Aspectos mejorables:
- Como siempre con puntales de gas, la duración real depende mucho del estado de anclajes, del uso (aperturas rápidas con golpes) y de cómo se haya mantenido el capó. Si el capó ya tiene juegos o desalineaciones, el puntal nuevo trabajará “contra” esos problemas.
- Recomiendo control inicial del montaje y, si detectas cierres que no “asientan” del todo, revisar guías y puntos de apoyo. El puntal no debería corregir una mala geometría del conjunto; solo debería compensar la masa del capó.

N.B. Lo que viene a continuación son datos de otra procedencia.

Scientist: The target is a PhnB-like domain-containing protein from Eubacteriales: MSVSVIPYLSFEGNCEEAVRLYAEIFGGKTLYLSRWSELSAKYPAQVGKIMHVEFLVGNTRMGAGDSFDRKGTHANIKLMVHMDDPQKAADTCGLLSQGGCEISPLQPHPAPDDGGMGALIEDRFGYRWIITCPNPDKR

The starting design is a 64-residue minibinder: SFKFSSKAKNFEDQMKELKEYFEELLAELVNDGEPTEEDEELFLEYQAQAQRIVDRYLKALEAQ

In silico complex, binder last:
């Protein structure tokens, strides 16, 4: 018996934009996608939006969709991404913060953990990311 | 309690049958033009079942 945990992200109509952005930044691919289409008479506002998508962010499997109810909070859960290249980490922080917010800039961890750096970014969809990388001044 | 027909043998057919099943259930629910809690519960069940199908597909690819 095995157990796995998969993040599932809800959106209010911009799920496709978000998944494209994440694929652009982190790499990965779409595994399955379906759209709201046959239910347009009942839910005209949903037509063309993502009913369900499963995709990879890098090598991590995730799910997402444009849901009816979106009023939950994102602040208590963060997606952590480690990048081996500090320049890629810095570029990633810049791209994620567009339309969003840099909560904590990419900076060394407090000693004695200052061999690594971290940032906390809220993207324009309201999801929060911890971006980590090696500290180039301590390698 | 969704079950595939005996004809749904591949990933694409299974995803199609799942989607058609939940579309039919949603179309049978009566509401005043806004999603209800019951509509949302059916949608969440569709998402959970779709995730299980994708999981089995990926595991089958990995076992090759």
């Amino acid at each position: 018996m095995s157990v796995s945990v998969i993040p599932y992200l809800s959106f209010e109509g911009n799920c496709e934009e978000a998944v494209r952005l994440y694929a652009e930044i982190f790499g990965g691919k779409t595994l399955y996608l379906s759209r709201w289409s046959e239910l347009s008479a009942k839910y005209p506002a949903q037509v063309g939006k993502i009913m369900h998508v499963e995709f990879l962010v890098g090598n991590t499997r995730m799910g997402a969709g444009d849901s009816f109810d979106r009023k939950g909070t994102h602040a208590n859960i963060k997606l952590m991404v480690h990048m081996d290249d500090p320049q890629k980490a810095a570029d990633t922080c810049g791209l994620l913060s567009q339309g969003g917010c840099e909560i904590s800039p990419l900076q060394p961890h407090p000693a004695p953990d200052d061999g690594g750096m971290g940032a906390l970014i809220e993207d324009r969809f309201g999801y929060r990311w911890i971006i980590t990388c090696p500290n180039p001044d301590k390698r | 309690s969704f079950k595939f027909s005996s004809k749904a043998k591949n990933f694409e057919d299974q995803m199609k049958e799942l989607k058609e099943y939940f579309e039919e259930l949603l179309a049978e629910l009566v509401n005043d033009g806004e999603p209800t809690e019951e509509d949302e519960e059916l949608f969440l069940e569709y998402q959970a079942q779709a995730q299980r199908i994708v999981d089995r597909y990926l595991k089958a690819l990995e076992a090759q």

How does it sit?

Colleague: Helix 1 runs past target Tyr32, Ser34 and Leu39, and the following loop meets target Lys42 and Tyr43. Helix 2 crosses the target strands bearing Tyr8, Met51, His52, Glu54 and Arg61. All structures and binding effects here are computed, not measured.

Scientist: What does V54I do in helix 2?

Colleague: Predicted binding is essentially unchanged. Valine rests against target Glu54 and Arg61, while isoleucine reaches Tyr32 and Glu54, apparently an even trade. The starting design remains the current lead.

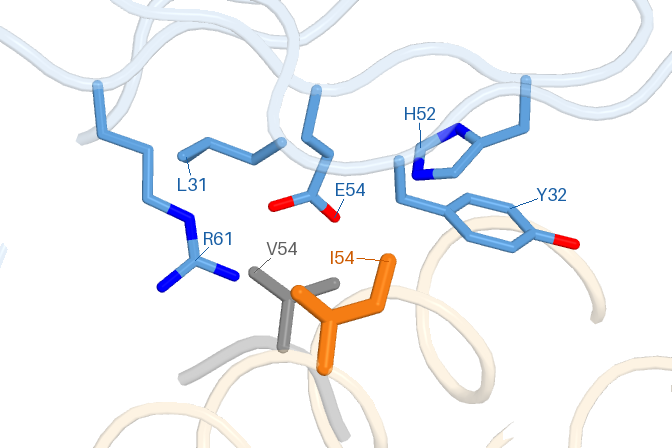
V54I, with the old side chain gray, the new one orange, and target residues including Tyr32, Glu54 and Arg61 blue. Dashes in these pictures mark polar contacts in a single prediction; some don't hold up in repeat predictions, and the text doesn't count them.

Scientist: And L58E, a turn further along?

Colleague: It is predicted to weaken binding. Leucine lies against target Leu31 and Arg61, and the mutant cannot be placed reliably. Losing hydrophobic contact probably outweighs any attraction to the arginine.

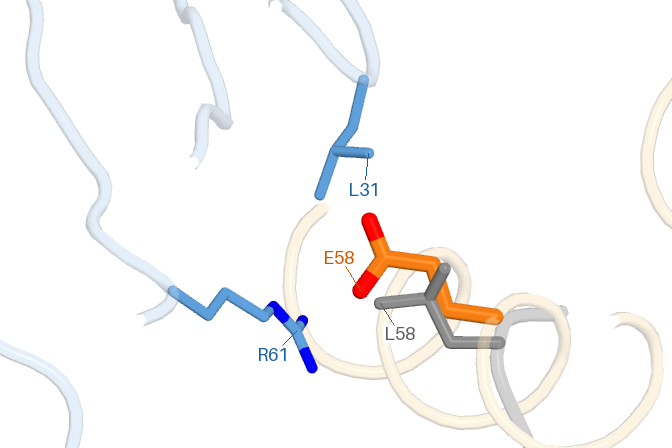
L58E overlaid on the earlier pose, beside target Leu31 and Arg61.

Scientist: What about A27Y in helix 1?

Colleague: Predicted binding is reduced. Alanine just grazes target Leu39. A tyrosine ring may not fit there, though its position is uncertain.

En cuanto a alternativas, he visto kits equivalentes con diferentes calidades de pintura, sellos y tolerancias en anclajes. Lo que suele separar a los buenos de los mediocres es el acabado de las zonas de fijación y la coherencia de la fuerza entre lado izquierdo y derecho. Aquí, en el montaje que hice, ese equilibrio estuvo bien.
Veredicto del experto
Para un Pajero/Montero 1999-2006 con el capó cansado, este kit cumple bien lo que se le pide: sujeción estable, instalación sin perforar y un resultado directo en comodidad y seguridad al trabajar con el capó abierto. Si el vehículo está bien conservado en sus puntos de anclaje, el cambio se siente “redondo” y el capó vuelve a comportarse de forma consistente en el uso cotidiano. Donde más margen de mejora hay es en los vehículos con holguras previas: en esos casos, revisaría antes guías y soportes para que el puntal trabaje en condiciones correctas y el resultado sea realmente duradero.